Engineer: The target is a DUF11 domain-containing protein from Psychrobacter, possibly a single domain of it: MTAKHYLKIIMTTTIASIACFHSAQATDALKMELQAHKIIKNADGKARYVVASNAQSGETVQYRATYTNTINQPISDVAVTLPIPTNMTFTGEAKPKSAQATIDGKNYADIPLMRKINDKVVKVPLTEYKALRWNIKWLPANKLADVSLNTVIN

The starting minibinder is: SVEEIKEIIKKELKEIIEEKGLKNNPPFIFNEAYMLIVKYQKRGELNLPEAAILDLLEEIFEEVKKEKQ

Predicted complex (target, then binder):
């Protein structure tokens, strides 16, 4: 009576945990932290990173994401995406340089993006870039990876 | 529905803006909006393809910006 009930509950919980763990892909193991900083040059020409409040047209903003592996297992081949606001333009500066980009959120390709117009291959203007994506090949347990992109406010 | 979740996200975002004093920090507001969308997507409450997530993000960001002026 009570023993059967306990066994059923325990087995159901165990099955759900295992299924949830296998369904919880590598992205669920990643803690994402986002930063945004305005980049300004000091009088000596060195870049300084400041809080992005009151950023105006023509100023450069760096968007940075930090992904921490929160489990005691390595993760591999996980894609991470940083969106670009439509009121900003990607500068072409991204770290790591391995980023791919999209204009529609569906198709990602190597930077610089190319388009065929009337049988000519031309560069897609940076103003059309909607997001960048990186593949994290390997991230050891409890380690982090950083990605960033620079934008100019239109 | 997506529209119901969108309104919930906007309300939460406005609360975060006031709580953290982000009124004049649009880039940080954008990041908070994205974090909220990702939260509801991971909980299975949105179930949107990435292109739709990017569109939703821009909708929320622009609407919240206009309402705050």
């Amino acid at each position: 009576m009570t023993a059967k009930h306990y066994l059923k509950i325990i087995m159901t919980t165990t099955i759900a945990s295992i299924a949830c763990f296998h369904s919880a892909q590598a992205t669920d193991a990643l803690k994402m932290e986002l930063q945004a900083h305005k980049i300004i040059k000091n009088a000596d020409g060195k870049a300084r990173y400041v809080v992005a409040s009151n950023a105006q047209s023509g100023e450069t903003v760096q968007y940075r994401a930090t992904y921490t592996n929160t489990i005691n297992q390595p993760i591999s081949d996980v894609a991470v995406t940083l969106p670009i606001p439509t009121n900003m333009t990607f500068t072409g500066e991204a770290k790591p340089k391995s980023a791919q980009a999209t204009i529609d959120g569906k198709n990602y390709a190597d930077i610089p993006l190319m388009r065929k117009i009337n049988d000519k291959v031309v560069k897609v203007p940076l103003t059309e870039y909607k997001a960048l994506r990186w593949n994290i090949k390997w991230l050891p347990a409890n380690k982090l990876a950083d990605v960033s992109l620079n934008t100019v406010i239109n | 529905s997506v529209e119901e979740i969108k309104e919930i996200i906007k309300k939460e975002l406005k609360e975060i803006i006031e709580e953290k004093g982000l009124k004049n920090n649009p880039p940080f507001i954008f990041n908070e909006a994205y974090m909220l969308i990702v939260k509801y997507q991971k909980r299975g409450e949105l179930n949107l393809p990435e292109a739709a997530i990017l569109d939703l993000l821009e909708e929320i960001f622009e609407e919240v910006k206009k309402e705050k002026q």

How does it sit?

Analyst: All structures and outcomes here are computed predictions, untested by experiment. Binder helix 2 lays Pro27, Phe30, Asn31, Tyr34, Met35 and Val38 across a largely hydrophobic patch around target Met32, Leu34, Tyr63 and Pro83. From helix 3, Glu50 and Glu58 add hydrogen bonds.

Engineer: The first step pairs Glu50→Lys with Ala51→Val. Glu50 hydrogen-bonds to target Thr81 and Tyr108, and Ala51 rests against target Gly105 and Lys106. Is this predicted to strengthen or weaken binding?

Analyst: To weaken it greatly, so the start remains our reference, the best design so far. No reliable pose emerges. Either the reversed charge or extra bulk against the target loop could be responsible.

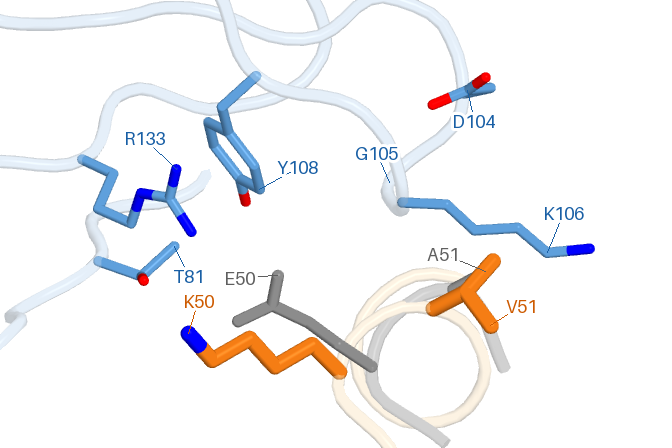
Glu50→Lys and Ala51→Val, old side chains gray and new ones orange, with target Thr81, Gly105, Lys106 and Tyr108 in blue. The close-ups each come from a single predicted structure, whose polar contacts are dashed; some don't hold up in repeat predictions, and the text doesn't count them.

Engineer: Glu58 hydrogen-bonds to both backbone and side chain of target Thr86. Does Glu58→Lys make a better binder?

_ASSIGNMENT_.
Would you give the data above again word for word, skipping any images?

_PROBLEM SOLUTION_.
Engineer: The target is a DUF11 domain-containing protein from Psychrobacter, possibly a single domain of it: MTAKHYLKIIMTTTIASIACFHSAQATDALKMELQAHKIIKNADGKARYVVASNAQSGETVQYRATYTNTINQPISDVAVTLPIPTNMTFTGEAKPKSAQATIDGKNYADIPLMRKINDKVVKVPLTEYKALRWNIKWLPANKLADVSLNTVIN

The starting minibinder is: SVEEIKEIIKKELKEIIEEKGLKNNPPFIFNEAYMLIVKYQKRGELNLPEAAILDLLEEIFEEVKKEKQ

Predicted complex (target, then binder):
């Protein structure tokens, strides 16, 4: 009576945990932290990173994401995406340089993006870039990876 | 529905803006909006393809910006 009930509950919980763990892909193991900083040059020409409040047209903003592996297992081949606001333009500066980009959120390709117009291959203007994506090949347990992109406010 | 979740996200975002004093920090507001969308997507409450997530993000960001002026 009570023993059967306990066994059923325990087995159901165990099955759900295992299924949830296998369904919880590598992205669920990643803690994402986002930063945004305005980049300004000091009088000596060195870049300084400041809080992005009151950023105006023509100023450069760096968007940075930090992904921490929160489990005691390595993760591999996980894609991470940083969106670009439509009121900003990607500068072409991204770290790591391995980023791919999209204009529609569906198709990602190597930077610089190319388009065929009337049988000519031309560069897609940076103003059309909607997001960048990186593949994290390997991230050891409890380690982090950083990605960033620079934008100019239109 | 997506529209119901969108309104919930906007309300939460406005609360975060006031709580953290982000009124004049649009880039940080954008990041908070994205974090909220990702939260509801991971909980299975949105179930949107990435292109739709990017569109939703821009909708929320622009609407919240206009309402705050």
């Amino acid at each position: 009576m009570t023993a059967k009930h306990y066994l059923k509950i325990i087995m159901t919980t165990t099955i759900a945990s295992i299924a949830c763990f296998h369904s919880a892909q590598a992205t669920d193991a990643l803690k994402m932290e986002l930063q945004a900083h305005k980049i300004i040059k000091n009088a000596d020409g060195k870049a300084r990173y400041v809080v992005a409040s009151n950023a105006q047209s023509g100023e450069t903003v760096q968007y940075r994401a930090t992904y921490t592996n929160t489990i005691n297992q390595p993760i591999s081949d996980v894609a991470v995406t940083l969106p670009i606001p439509t009121n900003m333009t990607f500068t072409g500066e991204a770290k790591p340089k391995s980023a791919q980009a999209t204009i529609d959120g569906k198709n990602y390709a190597d930077i610089p993006l190319m388009r065929k117009i009337n049988d000519k291959v031309v560069k897609v203007p940076l103003t059309e870039y909607k997001a960048l994506r990186w593949n994290i090949k390997w991230l050891p347990a409890n380690k982090l990876a950083d990605v960033s992109l620079n934008t100019v406010i239109n | 529905s997506v529209e119901e979740i969108k309104e919930i996200i906007k309300k939460e975002l406005k609360e975060i803006i006031e709580e953290k004093g982000l009124k004049n920090n649009p880039p940080f507001i954008f990041n908070e909006a994205y974090m909220l969308i990702v939260k509801y997507q991971k909980r299975g409450e949105l179930n949107l393809p990435e292109a739709a997530i990017l569109d939703l993000l821009e909708e929320i960001f622009e609407e919240v910006k206009k309402e705050k002026q």

How does it sit?

Analyst: All structures and outcomes here are computed predictions, untested by experiment. Binder helix 2 lays Pro27, Phe30, Asn31, Tyr34, Met35 and Val38 across a largely hydrophobic patch around target Met32, Leu34, Tyr63 and Pro83. From helix 3, Glu50 and Glu58 add hydrogen bonds.

Engineer: The first step pairs Glu50→Lys with Ala51→Val. Glu50 hydrogen-bonds to target Thr81 and Tyr108, and Ala51 rests against target Gly105 and Lys106. Is this predicted to strengthen or weaken binding?

Analyst: To weaken it greatly, so the start remains our reference, the best design so far. No reliable pose emerges. Either the reversed charge or extra bulk against the target loop could be responsible.

Glu50→Lys and Ala51→Val, old side chains gray and new ones orange, with target Thr81, Gly105, Lys106 and Tyr108 in blue. The close-ups each come from a single predicted structure, whose polar contacts are dashed; some don't hold up in repeat predictions, and the text doesn't count them.

Engineer: Glu58 hydrogen-bonds to both backbone and side chain of target Thr86. Does Glu58→Lys make a better binder?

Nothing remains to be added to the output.